Pour ce qui est de la partie de la photodiode, j’utilise un simple amplificateur transimpédance, avec la diode branchée en reverse bias sur le ground, l’entrée positive de l’amplificateur sur le 0V également pour avoir le maximum de sensibilité. Cela est possible car j’utilise un LM358 qui a la possibilité de se rendre jusqu’au ground, autant à l’entrée qu’à la sortie, et ce même en single supply (comme en ce moment dans mon circuit qui l’alimente en 5V). Le désavantage, c’est que son voltage de saturation à l’état haut est aux alentours de 3,7V pour une alimentation de 5V, ce qui n’est pas si grave puisque l’on peut ajuster la pin aref de l’arduino pour correspondre à ce voltage. La résistance de gain est encore à ajuster, mais pour l’instant, je sais qu’elle doit être quelque part entre 100kohms et 1Mohm. Le deuxième amplificateur sur la chip est utilisé comme un voltage follower qui isole l’entrée de l’ADC de l’arduino du circuit.

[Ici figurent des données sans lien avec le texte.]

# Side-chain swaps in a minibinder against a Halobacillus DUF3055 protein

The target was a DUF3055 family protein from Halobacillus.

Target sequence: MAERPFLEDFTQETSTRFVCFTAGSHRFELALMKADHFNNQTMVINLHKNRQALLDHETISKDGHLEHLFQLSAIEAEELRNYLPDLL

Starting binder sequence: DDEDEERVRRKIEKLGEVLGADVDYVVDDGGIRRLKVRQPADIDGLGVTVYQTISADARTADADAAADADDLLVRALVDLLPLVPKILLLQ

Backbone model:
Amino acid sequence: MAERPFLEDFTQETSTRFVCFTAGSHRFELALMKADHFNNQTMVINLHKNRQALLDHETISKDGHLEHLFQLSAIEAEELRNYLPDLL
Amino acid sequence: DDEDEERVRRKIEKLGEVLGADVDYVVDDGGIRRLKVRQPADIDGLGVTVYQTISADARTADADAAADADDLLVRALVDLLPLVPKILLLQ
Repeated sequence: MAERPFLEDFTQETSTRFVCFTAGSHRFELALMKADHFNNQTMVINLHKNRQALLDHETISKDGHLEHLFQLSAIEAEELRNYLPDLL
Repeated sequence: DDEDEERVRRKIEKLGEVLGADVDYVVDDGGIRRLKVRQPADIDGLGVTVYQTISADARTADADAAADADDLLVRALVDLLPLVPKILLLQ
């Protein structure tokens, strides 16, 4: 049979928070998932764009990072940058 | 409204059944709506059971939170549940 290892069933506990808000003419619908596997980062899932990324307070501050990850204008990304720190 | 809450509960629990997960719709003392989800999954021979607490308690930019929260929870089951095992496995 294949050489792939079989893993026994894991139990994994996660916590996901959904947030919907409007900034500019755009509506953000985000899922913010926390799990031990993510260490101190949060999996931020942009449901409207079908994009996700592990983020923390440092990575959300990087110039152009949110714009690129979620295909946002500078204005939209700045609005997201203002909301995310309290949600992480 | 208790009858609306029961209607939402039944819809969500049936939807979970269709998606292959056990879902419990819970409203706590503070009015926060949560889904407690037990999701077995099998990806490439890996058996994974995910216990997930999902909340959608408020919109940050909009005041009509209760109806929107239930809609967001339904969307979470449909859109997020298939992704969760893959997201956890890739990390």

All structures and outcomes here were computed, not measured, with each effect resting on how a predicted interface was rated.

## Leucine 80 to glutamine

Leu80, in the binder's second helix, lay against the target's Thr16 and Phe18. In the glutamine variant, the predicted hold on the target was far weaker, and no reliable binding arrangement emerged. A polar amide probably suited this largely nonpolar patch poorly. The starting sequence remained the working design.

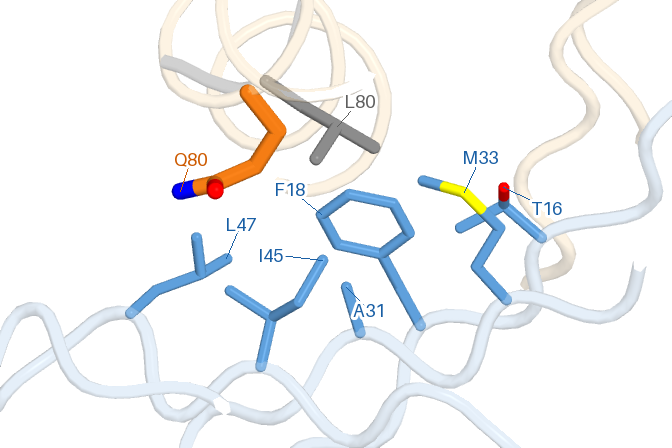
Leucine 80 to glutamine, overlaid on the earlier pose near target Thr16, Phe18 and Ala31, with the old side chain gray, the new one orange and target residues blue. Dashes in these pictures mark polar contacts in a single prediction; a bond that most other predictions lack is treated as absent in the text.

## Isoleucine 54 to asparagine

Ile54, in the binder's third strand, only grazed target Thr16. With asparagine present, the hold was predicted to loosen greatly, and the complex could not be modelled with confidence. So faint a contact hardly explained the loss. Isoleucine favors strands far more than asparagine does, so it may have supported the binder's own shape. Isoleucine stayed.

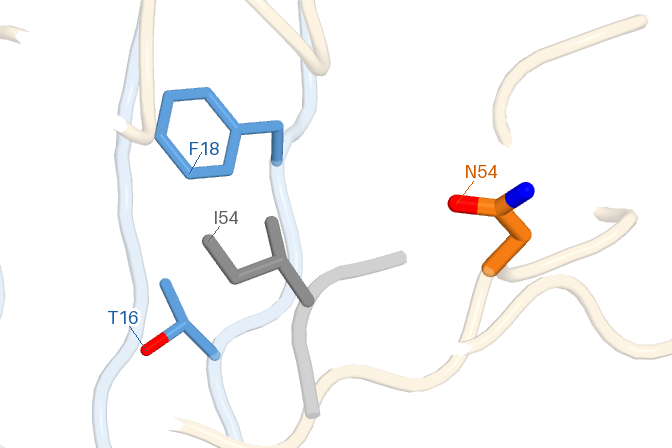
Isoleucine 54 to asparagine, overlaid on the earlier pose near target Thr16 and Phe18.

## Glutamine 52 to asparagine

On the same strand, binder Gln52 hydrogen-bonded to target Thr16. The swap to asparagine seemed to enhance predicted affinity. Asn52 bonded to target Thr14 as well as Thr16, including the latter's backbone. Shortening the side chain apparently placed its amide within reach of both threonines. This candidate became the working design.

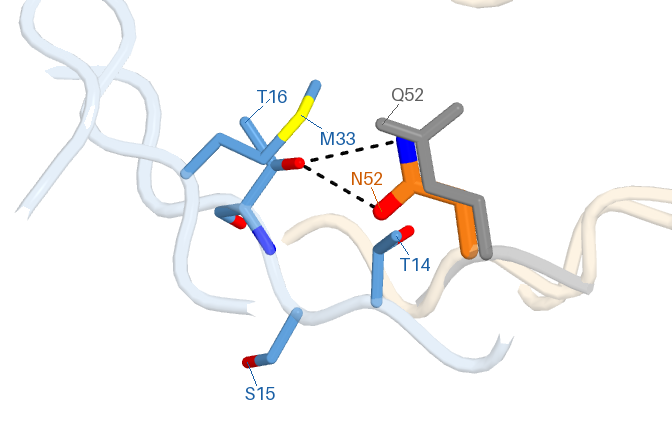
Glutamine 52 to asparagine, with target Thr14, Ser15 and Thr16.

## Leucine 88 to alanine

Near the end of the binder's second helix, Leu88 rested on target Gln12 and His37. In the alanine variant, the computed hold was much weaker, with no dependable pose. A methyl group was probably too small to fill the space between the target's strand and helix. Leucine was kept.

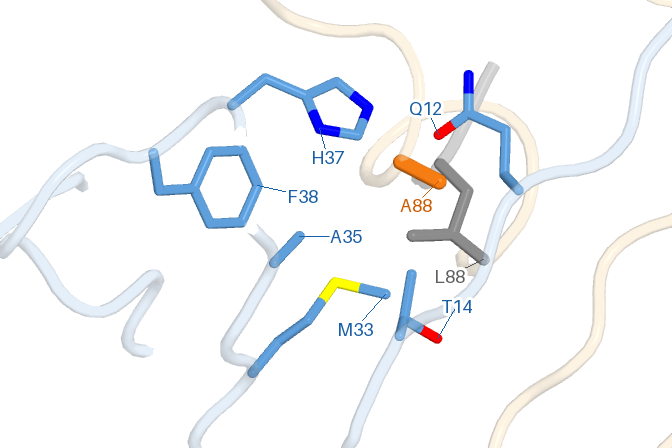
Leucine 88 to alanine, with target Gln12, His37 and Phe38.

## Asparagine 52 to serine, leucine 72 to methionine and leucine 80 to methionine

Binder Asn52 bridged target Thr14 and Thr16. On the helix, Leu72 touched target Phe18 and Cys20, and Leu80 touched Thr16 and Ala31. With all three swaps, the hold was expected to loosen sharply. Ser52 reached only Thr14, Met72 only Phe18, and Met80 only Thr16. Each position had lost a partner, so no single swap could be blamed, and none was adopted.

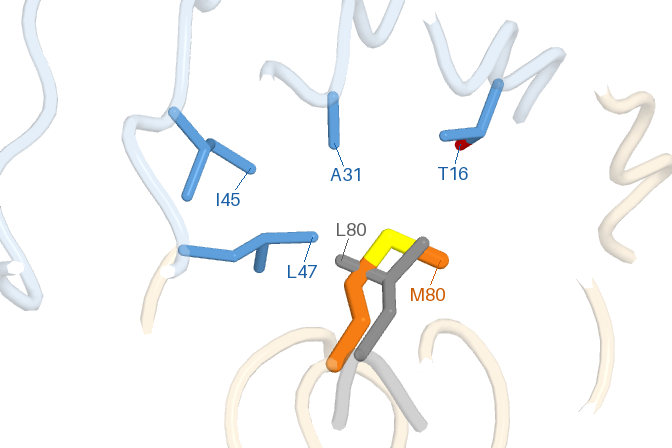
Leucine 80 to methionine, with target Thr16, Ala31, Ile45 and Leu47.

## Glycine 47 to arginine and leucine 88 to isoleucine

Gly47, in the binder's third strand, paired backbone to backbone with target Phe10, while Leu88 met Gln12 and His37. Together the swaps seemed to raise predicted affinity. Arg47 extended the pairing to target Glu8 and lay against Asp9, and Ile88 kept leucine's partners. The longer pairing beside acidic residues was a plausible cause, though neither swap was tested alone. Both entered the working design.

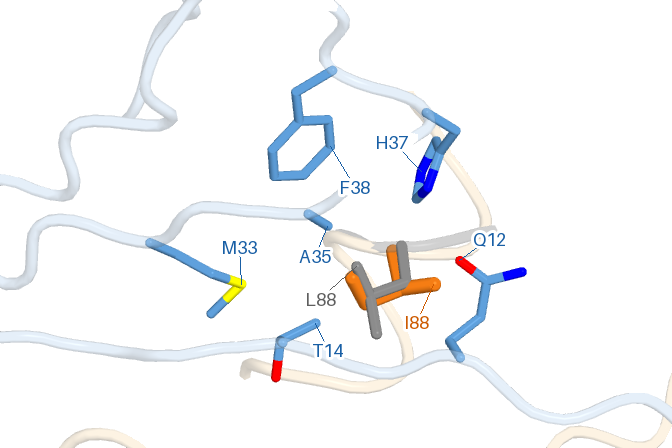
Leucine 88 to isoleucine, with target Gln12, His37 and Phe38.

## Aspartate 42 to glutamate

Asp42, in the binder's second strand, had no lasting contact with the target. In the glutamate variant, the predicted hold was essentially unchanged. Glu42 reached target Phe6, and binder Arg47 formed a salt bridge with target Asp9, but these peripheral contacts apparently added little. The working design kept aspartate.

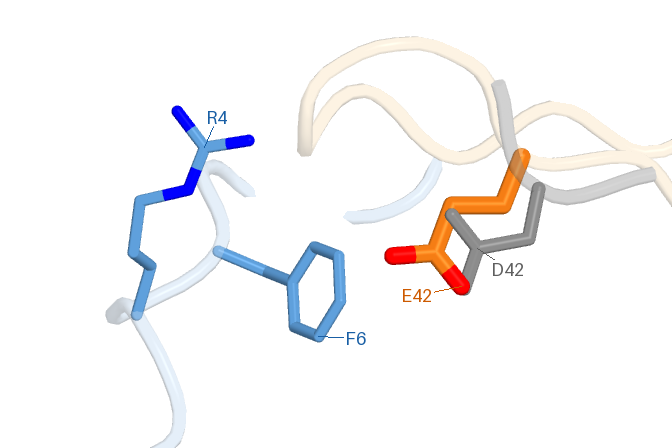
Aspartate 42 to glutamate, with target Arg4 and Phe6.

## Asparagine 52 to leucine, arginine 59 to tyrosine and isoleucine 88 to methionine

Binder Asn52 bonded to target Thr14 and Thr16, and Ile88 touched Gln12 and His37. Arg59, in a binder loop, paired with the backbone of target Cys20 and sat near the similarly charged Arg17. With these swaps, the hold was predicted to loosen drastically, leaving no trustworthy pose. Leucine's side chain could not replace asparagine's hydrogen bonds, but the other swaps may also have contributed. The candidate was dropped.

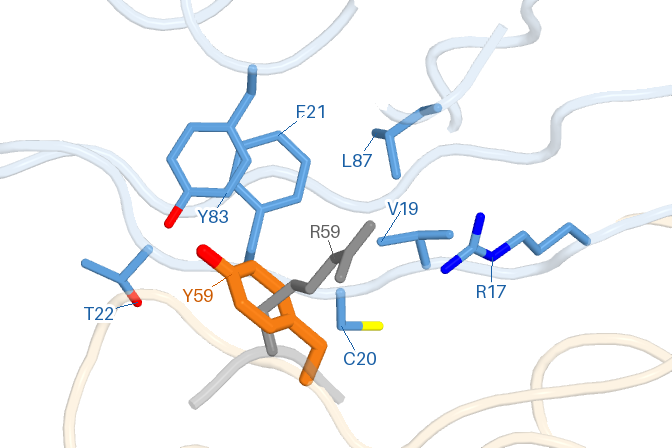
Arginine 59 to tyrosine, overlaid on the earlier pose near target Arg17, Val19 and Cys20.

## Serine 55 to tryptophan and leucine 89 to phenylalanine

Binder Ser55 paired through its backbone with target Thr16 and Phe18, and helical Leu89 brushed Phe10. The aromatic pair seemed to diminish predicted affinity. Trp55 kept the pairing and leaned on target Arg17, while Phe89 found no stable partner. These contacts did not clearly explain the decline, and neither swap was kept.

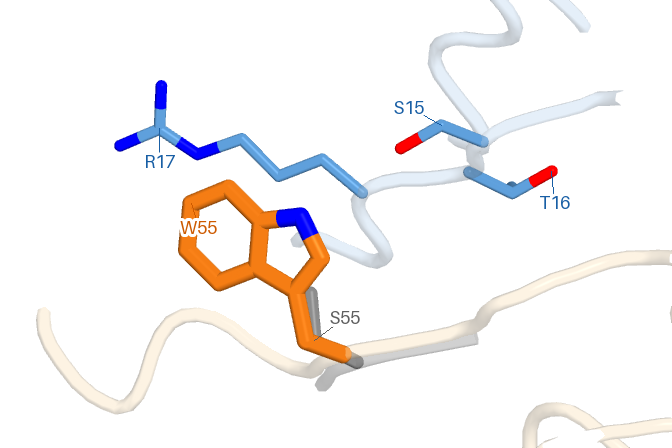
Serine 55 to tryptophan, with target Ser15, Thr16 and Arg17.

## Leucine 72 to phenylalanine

Le schéma sera publié prochainement!

Je suis en train d’imprimer un couvercle à la partie optique, pour empêcher la lumière ambiante d’interférer dans les mesures (c’est plus simple comme ça, quoi qu’on pourrait éventuellement utiliser un modulateur et un démodulateur à une certaine fréquence pour diminuer le bruit).